SOURCE DATA: Begin

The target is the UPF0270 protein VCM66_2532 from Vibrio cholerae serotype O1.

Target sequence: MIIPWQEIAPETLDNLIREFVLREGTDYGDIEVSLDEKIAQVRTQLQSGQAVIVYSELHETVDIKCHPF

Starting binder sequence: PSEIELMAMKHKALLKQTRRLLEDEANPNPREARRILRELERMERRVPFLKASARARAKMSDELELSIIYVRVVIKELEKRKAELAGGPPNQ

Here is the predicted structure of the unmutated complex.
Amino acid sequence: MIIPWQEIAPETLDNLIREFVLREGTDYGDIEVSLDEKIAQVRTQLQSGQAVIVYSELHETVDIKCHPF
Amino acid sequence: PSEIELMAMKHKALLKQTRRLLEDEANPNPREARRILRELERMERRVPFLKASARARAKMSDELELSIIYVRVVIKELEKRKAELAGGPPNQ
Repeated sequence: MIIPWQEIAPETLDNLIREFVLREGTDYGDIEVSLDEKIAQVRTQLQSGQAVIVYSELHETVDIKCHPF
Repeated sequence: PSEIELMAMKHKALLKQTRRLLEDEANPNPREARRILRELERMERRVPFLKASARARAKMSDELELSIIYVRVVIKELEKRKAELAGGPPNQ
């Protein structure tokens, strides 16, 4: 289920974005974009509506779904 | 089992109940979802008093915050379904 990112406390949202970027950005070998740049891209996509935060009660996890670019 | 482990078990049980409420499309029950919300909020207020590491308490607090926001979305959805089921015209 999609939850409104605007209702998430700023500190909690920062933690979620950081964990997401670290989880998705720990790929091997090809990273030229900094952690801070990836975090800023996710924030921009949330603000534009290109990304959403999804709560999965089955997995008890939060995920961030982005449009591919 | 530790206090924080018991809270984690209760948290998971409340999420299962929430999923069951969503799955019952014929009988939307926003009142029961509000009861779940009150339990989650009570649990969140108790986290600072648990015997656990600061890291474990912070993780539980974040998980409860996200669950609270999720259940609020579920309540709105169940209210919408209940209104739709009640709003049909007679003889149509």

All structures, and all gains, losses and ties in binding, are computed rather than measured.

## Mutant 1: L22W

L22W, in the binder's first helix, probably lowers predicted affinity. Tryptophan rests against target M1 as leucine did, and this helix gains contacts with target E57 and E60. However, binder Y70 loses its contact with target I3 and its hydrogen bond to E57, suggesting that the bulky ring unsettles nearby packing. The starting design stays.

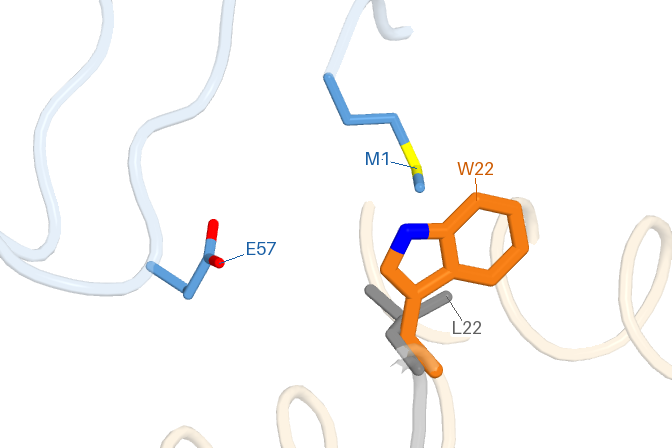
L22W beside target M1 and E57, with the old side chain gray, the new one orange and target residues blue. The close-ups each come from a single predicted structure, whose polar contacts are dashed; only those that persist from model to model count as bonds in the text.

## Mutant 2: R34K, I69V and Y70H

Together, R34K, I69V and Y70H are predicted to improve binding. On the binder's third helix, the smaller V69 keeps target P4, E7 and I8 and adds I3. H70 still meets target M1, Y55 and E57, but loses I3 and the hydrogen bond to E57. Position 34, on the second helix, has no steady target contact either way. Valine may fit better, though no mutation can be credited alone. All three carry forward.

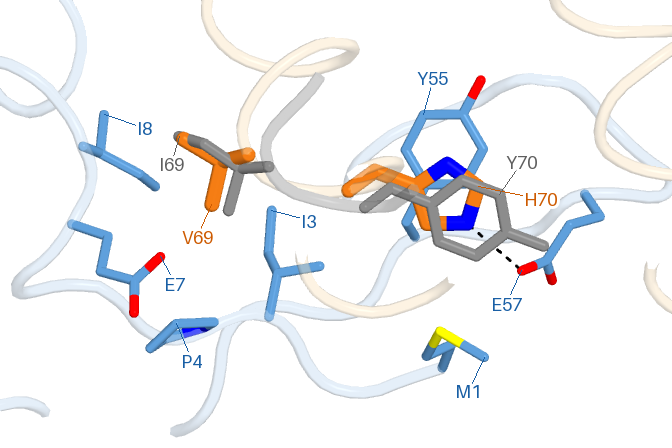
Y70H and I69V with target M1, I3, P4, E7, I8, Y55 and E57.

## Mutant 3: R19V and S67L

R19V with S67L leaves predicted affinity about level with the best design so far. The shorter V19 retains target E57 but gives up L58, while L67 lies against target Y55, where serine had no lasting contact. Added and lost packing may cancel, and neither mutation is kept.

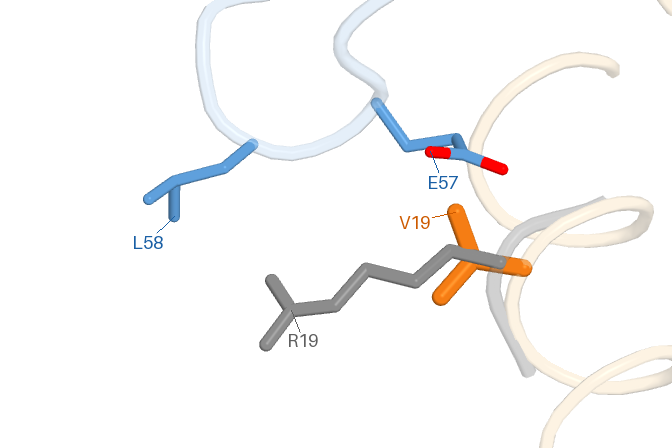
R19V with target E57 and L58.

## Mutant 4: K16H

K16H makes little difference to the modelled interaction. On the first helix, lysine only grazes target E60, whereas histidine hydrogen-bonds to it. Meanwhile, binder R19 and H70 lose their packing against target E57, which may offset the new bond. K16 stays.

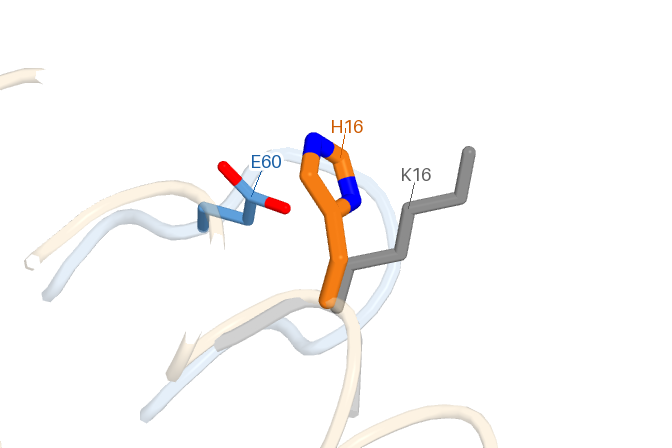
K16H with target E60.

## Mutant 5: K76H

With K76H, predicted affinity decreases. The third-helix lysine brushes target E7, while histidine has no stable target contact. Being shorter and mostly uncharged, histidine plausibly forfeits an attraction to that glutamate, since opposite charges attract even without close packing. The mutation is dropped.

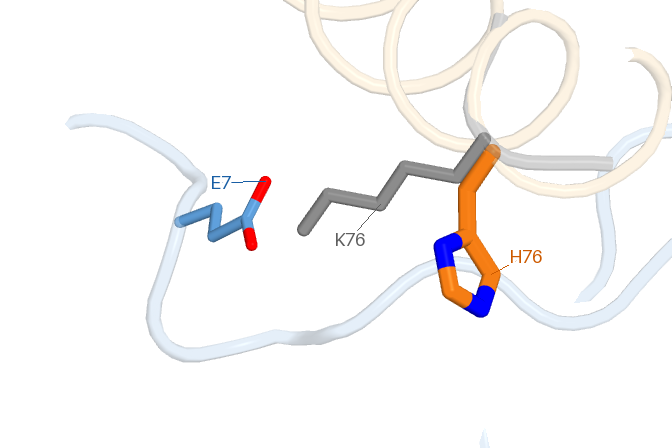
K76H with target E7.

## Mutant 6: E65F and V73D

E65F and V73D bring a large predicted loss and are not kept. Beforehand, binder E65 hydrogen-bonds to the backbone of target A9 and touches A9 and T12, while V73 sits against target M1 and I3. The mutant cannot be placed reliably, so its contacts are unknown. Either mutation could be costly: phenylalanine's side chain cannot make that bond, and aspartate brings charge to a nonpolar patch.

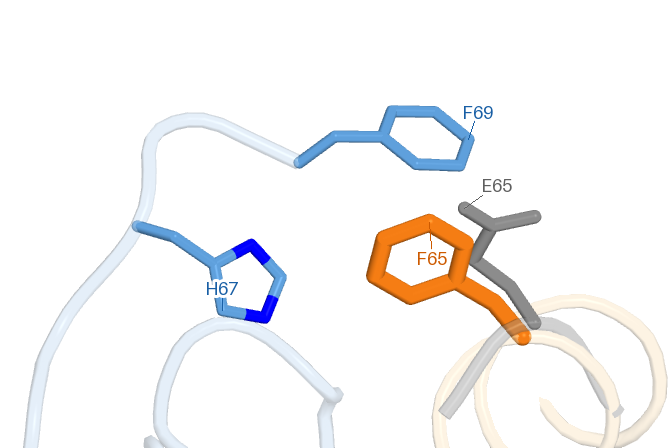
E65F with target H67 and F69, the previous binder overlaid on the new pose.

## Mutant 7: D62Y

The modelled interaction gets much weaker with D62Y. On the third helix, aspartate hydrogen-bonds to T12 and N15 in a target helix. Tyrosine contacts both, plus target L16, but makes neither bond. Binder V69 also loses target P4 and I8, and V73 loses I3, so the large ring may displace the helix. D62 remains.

SOURCE DATA: End

* _WHAT NEEDS TO BE DONE_:
Where does the word "Repeated" occur in the data? Copy every line that has it.

* _ANSWER TO THIS TASK_:
Repeated sequence: MIIPWQEIAPETLDNLIREFVLREGTDYGDIEVSLDEKIAQVRTQLQSGQAVIVYSELHETVDIKCHPF
Repeated sequence: PSEIELMAMKHKALLKQTRRLLEDEANPNPREARRILRELERMERRVPFLKASARARAKMSDELELSIIYVRVVIKELEKRKAELAGGPPNQ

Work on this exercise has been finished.